Work instruction:
From the entries below, copy every line holding the word "like".

Records supplied:
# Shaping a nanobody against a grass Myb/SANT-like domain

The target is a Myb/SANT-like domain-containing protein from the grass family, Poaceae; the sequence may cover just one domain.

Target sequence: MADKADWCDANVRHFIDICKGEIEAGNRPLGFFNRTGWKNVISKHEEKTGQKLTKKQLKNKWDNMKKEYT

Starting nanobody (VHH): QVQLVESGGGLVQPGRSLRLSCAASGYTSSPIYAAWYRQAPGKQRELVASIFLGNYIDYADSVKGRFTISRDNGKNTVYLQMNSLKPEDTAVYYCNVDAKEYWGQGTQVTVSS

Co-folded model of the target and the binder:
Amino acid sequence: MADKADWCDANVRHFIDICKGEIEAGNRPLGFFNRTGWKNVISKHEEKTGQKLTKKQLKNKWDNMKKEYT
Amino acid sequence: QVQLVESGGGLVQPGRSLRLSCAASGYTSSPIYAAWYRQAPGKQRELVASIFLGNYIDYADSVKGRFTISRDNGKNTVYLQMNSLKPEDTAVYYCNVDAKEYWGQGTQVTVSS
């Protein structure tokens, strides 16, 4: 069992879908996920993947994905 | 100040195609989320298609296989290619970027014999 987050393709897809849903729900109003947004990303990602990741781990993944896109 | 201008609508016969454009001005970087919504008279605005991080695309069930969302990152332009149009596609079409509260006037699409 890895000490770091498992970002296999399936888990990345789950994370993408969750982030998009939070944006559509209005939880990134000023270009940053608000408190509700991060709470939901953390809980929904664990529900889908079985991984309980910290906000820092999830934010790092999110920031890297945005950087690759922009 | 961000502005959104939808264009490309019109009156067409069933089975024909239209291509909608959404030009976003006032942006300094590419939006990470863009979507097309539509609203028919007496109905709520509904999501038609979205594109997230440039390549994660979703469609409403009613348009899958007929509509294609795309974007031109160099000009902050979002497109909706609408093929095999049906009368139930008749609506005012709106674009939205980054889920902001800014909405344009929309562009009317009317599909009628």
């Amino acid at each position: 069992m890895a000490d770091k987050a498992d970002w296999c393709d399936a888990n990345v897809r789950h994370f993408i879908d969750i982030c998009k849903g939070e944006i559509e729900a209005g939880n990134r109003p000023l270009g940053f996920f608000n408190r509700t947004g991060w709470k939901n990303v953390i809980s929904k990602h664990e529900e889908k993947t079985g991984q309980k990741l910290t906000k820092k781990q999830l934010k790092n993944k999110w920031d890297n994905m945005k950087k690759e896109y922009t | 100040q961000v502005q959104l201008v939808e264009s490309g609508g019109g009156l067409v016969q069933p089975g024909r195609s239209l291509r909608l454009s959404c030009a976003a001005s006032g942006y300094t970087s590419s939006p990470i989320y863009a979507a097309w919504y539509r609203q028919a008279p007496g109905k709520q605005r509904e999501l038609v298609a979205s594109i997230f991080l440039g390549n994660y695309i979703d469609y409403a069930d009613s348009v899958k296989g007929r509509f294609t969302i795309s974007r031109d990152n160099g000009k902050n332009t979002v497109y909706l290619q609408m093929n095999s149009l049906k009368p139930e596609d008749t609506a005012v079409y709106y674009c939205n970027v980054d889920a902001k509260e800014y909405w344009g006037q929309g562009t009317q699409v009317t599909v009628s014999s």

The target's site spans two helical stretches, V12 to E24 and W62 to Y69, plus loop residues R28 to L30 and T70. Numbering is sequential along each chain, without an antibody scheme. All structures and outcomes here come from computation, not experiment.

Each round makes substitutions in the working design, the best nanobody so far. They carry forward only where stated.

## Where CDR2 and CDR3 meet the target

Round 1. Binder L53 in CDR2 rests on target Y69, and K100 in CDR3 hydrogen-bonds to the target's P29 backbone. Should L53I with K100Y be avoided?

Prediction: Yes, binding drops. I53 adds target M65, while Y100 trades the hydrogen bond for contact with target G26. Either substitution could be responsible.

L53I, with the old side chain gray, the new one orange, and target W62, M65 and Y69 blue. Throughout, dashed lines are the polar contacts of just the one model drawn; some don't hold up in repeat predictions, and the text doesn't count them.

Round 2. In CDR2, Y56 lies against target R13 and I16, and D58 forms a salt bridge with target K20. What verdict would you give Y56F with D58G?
* * *
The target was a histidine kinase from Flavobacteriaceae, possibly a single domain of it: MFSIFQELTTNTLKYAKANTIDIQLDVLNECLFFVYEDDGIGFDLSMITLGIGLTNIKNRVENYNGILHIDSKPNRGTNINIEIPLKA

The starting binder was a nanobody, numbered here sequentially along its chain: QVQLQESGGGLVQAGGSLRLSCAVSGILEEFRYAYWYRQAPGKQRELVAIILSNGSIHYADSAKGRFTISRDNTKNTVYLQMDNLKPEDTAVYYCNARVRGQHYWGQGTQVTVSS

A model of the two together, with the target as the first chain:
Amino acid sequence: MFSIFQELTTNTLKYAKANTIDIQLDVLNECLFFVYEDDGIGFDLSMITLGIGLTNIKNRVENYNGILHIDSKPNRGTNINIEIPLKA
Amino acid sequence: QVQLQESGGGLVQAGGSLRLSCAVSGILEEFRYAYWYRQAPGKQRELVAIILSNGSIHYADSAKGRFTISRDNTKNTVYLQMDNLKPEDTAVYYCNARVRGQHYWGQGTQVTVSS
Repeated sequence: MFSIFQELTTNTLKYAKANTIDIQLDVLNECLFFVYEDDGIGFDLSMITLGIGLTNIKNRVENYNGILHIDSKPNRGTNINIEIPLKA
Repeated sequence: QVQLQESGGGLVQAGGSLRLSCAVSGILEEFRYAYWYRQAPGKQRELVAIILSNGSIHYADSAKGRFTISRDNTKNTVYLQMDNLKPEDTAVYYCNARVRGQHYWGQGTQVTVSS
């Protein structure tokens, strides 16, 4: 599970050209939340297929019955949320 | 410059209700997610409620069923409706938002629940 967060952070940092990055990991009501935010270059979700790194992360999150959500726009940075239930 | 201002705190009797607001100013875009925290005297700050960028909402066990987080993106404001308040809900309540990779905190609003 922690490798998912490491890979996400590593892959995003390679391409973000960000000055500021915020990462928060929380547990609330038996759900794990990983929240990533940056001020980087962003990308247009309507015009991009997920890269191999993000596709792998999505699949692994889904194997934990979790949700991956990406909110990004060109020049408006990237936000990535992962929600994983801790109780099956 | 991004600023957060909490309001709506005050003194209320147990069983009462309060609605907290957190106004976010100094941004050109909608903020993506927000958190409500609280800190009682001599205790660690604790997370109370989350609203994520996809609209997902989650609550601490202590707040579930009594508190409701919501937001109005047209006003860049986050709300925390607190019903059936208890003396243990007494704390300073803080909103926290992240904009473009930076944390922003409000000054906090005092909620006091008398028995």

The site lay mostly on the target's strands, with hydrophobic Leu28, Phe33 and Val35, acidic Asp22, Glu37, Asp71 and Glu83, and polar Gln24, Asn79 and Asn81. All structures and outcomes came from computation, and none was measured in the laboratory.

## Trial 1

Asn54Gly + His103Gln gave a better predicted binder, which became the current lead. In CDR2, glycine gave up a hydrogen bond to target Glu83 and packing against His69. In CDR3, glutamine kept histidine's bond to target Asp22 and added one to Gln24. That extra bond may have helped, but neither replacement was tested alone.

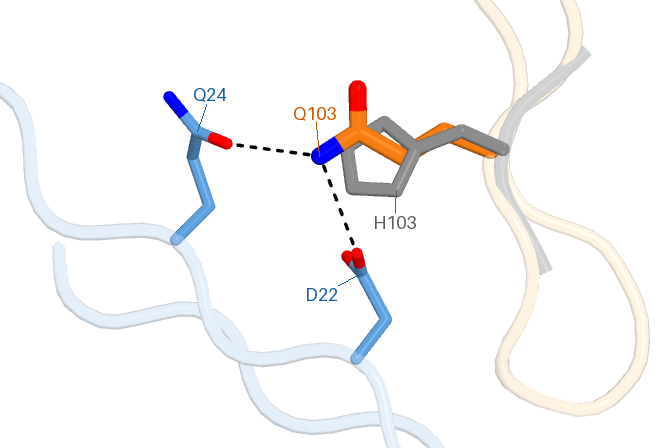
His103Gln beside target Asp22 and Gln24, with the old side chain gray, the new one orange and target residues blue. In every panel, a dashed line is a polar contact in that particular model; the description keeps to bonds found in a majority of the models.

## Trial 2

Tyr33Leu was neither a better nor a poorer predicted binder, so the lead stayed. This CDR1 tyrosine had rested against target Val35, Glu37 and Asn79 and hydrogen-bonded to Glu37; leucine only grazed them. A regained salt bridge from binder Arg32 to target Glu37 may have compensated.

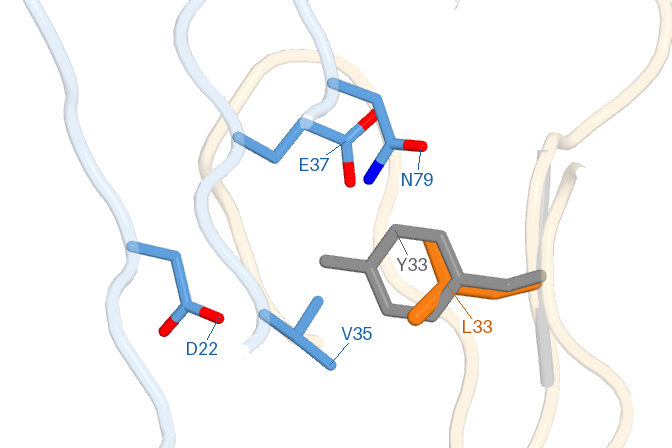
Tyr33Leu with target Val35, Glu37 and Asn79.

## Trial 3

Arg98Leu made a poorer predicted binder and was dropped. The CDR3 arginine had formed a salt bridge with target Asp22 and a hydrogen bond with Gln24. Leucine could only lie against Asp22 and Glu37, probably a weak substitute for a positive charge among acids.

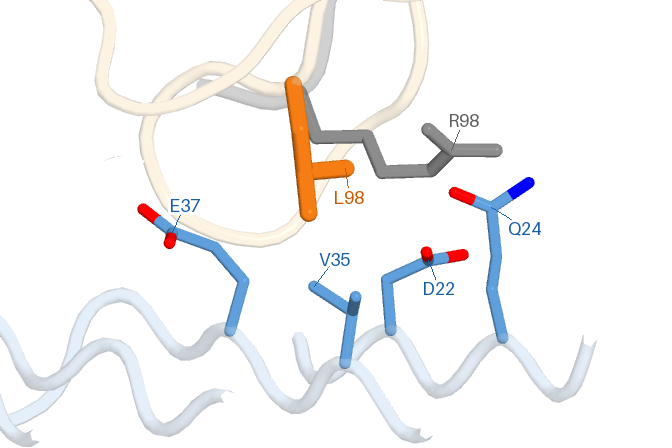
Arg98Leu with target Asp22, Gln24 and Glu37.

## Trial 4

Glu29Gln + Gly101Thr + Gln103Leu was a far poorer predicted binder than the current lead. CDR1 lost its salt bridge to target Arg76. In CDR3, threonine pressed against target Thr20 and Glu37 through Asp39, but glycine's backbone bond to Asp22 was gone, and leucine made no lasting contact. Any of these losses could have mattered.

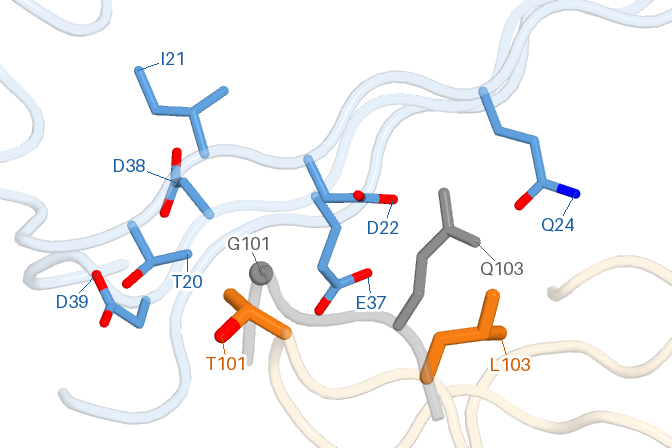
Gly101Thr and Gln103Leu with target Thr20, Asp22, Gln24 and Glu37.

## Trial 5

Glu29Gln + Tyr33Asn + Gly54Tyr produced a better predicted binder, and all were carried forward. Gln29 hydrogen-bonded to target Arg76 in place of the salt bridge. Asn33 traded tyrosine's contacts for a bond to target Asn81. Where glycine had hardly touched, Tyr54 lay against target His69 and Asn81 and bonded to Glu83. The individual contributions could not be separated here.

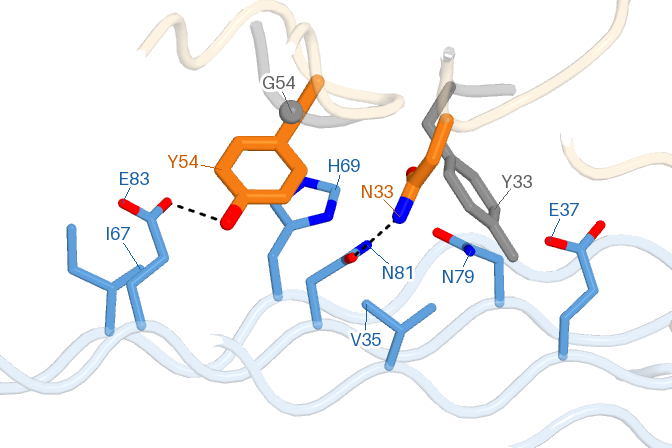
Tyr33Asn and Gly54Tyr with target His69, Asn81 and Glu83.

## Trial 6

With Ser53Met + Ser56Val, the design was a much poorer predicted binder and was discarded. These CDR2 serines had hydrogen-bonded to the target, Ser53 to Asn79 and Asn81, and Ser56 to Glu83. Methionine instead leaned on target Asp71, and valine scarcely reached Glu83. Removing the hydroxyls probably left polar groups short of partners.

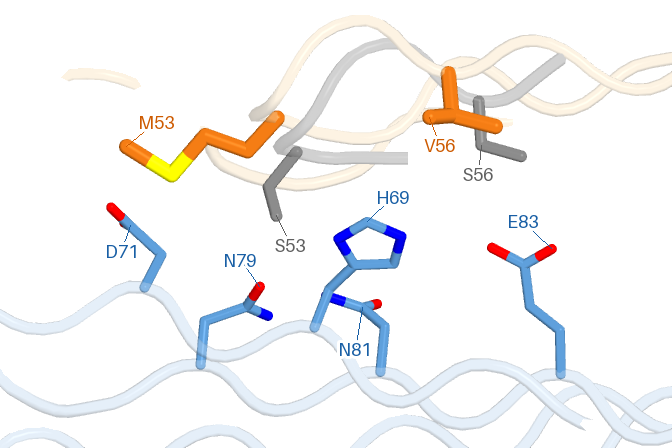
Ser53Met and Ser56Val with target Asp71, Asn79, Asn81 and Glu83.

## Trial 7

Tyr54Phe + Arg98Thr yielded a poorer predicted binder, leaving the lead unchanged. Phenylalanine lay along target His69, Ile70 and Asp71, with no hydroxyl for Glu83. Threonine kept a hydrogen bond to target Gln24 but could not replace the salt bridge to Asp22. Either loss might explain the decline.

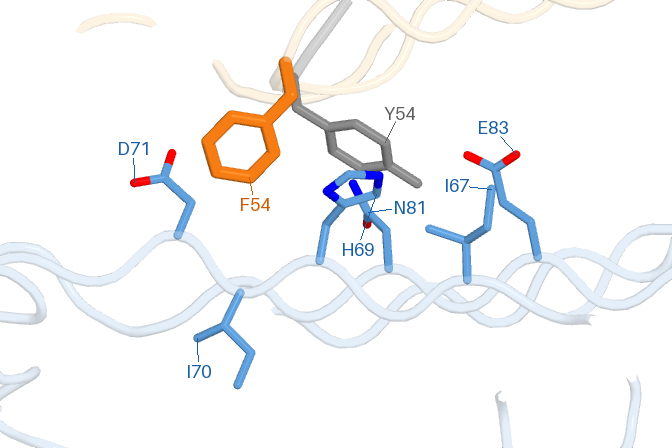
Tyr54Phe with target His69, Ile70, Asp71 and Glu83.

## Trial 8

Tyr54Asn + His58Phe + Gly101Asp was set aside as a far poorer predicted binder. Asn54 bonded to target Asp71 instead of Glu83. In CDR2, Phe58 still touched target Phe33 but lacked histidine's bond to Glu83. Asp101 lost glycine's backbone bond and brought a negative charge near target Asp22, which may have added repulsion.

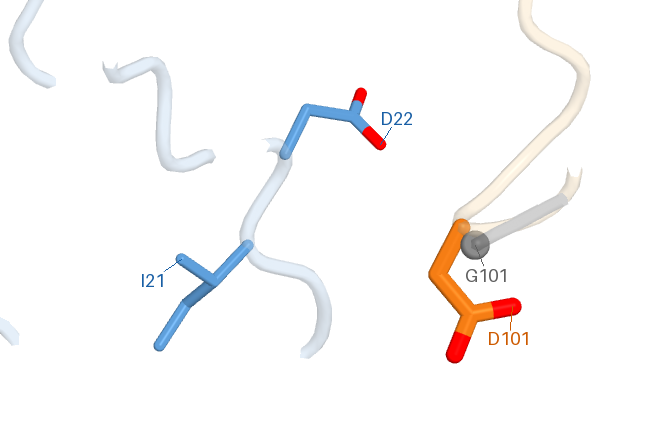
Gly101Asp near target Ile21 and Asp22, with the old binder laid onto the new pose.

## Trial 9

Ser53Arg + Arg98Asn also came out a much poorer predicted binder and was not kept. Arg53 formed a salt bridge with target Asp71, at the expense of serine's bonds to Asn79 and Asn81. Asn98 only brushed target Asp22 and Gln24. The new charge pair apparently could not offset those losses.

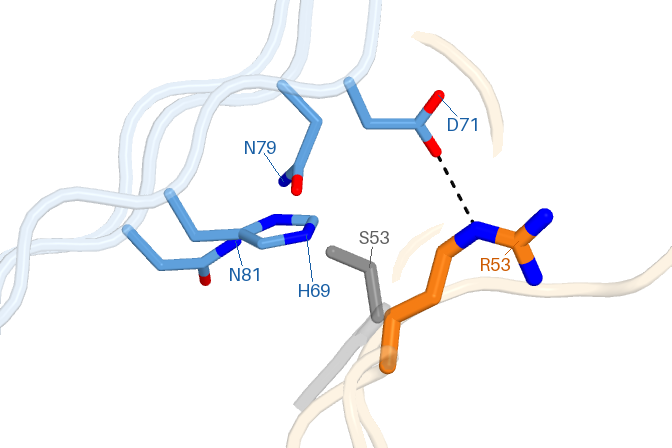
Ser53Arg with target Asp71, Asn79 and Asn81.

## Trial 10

Result of the exercise:
# Shaping a nanobody against a grass Myb/SANT-like domain
The target is a Myb/SANT-like domain-containing protein from the grass family, Poaceae; the sequence may cover just one domain.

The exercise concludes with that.